I think this is just more indicative that AI assists can be powerful, but in the hands of an already decent developer.
I kind of lost respect for these developers deep into the AI ecosystem who clearly have no idea what’s being spat out and are just looking to get 8 hours of productivity in the span of 2 or 3.
what’s your plan when today’s ai functionality costs 10000x more?
Sooooo... no.
(Also, look at what the smart guys/gals who found this topic before me said about profits vs income etc.)
I predicted commoditization happening back in 2016 when I saw no matter what I learned, it was going to be impossible to stand out from the crowd on the enterprise dev side of the market or demand decent top of market raises.[1]
I knew back then that the answer was going to be filling in the gaps with soft skills, managing larger more complex problems, being closer to determining business outcomes, etc.
I pivoted into customer facing cloud consulting specializing in application development (“application modernization”). No I am not saying “learn cloud”.
But focusing on the commodization angle. When I was looking for a job in late 2023, after being Amazoned, as a Plan B, I submitted literally 100s of applications. Each open req had hundreds of applicants and my application let alone resume was viewed maybe 5 times (LinkedIn shows you).
My plan A of using my network and targeted outreach did result in 3 offers within three weeks.
The same pattern emerged in 2024 when I was out looking again.
I’m in the interviewer pool at my current company, our submitting an application to job offer rate is 0.4%.
[1] I am referring to the enterprise dev market where most developers in the US work
You could be made unemployable even without AI, all it takes is a bit of bad luck.
This fear of AI taking over your job is manufactured.
However, that worry is replaced by the fear that so many people could lose their jobs that a consequence could be a complete collapse of the social safety net that is my only income source.
1) Nearly all the job losses I've dealt with was when a company runs low on money. This is because it cost too much/too long to build a product or get it into market.
2) LLMs are in the sweet spot of doing the things I don't want to do (writing flawless algorithms from known patterns, sifting through 2000-line logs) and not doing the sweet spot of doing what I'm good at (business cases, feature prioritization, juice).

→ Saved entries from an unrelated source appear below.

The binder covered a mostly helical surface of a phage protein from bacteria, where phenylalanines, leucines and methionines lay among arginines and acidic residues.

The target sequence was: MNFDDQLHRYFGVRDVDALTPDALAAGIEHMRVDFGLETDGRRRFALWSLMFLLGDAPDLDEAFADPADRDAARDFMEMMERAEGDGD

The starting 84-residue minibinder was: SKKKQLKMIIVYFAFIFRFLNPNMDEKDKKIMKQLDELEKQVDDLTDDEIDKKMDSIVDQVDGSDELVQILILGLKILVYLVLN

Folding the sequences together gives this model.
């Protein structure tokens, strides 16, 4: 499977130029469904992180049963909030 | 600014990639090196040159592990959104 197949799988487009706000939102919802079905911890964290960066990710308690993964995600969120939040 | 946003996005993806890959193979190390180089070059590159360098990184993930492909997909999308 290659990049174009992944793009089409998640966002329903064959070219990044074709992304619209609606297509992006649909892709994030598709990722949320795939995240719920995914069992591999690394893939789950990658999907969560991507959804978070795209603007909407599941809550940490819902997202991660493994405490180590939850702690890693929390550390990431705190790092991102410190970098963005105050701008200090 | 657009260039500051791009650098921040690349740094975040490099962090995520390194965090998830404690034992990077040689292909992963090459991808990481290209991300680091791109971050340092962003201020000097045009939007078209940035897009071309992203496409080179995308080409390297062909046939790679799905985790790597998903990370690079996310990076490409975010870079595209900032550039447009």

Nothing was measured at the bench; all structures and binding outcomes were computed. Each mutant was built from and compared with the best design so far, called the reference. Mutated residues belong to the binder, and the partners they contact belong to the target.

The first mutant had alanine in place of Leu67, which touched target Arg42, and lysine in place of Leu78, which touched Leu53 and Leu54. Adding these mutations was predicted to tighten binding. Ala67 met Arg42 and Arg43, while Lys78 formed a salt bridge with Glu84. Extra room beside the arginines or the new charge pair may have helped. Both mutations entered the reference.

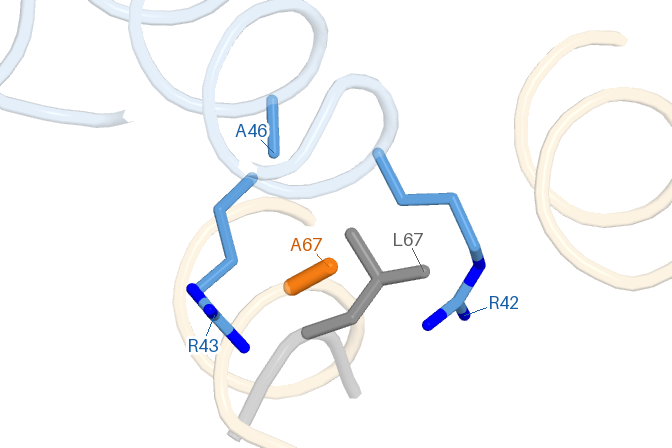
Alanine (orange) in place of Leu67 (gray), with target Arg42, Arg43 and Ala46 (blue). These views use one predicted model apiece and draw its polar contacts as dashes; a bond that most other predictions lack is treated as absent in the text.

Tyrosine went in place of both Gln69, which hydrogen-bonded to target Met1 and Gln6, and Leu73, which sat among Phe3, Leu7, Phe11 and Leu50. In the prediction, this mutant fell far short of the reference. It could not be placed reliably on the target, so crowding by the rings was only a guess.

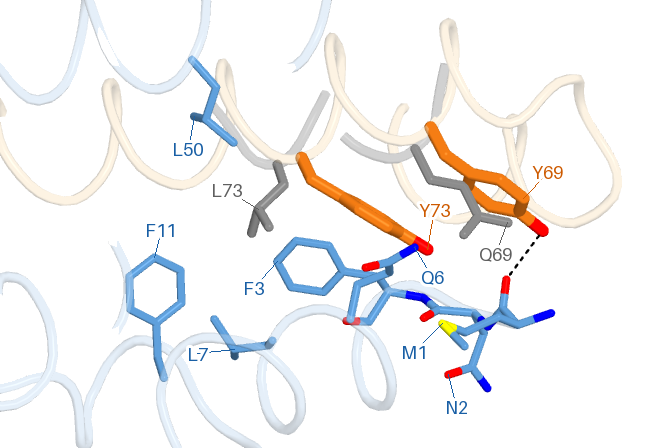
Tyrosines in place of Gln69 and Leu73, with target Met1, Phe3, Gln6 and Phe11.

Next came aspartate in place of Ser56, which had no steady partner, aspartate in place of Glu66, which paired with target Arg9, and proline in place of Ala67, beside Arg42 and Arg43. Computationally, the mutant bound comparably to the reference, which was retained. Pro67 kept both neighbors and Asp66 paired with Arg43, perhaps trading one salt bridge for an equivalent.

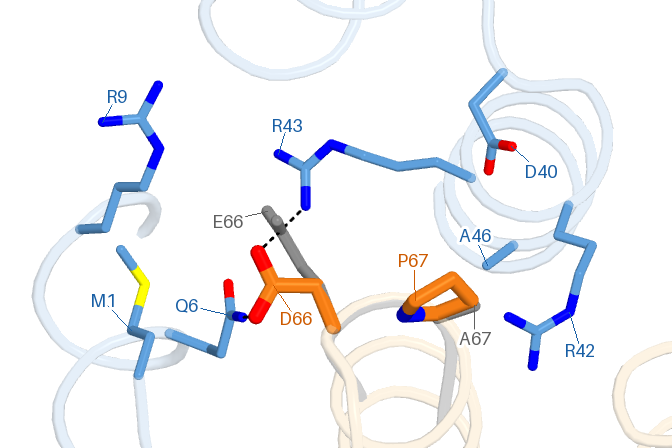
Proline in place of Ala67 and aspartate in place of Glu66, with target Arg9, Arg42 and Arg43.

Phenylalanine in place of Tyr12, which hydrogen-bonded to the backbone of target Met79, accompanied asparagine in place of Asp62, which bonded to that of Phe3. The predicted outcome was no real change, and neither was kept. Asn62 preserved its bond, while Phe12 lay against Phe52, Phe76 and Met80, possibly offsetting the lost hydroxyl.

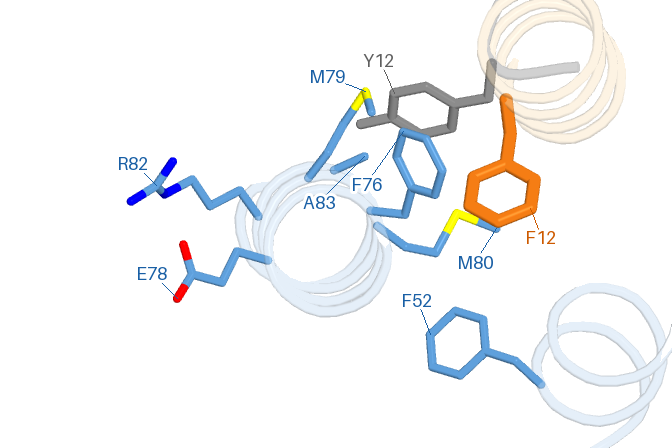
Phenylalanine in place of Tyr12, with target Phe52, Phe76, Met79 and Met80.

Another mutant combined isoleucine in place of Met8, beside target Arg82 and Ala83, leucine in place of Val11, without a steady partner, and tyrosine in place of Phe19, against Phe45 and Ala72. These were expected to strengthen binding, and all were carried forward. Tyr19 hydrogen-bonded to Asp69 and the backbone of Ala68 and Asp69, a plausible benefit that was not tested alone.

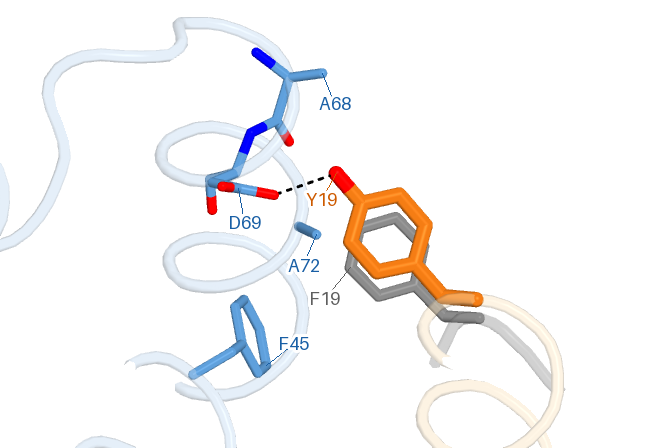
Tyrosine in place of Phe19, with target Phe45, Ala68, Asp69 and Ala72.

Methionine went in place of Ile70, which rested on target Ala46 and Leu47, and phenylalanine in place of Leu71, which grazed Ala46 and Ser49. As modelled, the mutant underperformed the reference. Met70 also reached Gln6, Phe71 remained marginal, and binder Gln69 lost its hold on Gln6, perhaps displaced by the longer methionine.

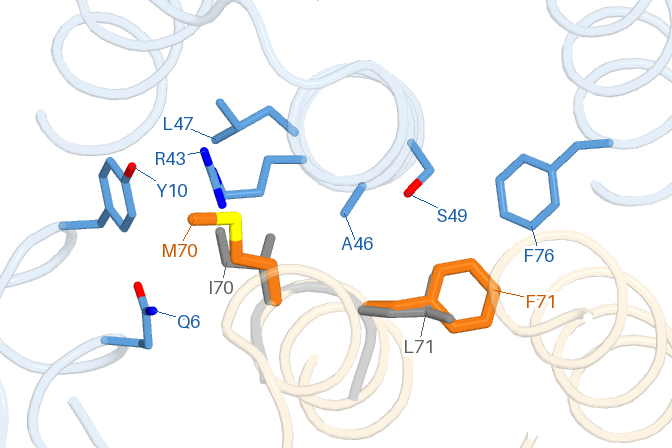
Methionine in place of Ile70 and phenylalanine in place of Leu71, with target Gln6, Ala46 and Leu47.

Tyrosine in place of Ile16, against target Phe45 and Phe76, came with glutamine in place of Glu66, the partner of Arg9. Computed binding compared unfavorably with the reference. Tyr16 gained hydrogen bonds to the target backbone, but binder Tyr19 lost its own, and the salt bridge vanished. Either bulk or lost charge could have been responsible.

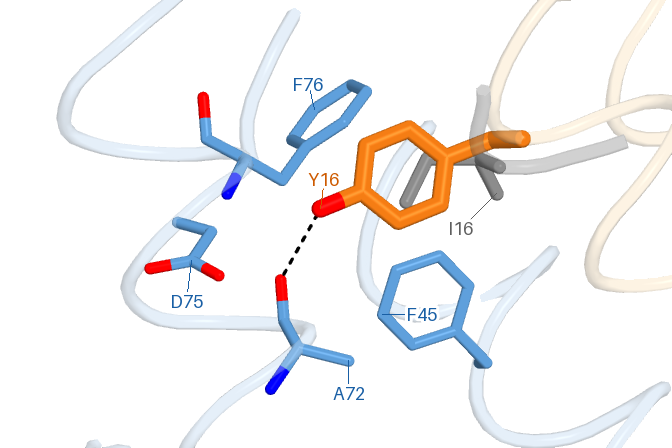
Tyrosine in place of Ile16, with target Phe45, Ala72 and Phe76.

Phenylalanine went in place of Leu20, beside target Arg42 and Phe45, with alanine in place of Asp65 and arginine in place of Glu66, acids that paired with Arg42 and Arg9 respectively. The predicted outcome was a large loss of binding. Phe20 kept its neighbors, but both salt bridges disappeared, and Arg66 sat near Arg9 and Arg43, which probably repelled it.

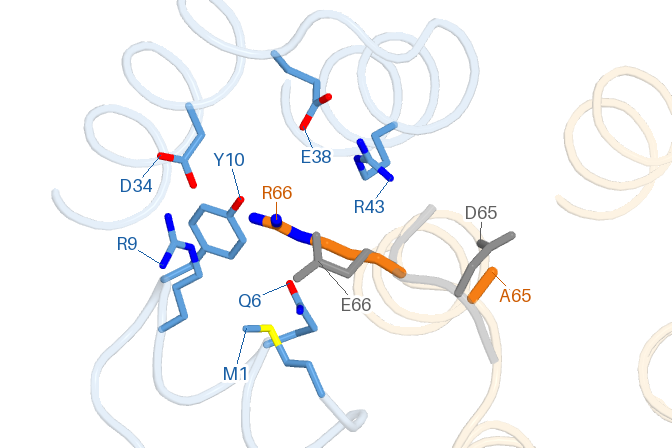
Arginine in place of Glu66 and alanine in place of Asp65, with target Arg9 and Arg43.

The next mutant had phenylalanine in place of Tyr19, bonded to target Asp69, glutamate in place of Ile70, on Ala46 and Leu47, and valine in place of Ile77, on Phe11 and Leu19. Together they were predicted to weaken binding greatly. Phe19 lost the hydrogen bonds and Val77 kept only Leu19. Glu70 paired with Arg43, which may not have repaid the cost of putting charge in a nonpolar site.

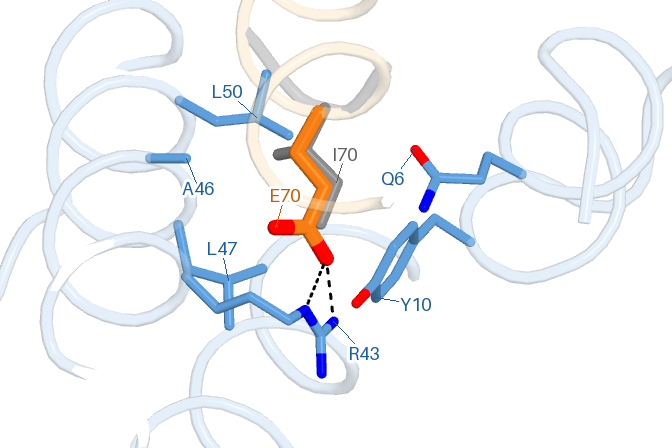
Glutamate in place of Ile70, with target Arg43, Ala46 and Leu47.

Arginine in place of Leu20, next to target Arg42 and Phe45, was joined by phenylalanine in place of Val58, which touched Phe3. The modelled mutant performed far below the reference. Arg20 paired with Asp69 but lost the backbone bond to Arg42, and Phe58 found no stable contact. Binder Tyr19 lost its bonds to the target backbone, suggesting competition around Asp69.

Engineering work now involves more fact checking and "data sheet reading" than it used to, which I'm happy to do.
3) Should programming jobs be killed, there will be more things to sell. And more roles for business/product owners. I'm not at all opposed to selling the things that the AI is making.
4) Also Gustafson's Law. All the cloud stuff led to things like Facebook and Twitch, which created a ton more jobs. I don't believe we'll see things like "vibe code fixer". But we'll probably see things like robotics running on a low latency LLM brain which unlocks a different host of engineering challenges. In 10 years, it might be the norm to create household bots and people might be coding apps based on how they vacuum the house and wipe the windows.
5) I don't take a high salary. The buffer between company profit and my costs is big enough that they don't feel the need to squeeze every drop out of me. They make more profit paying both me and the AI and the colleagues than they would just paying the AI.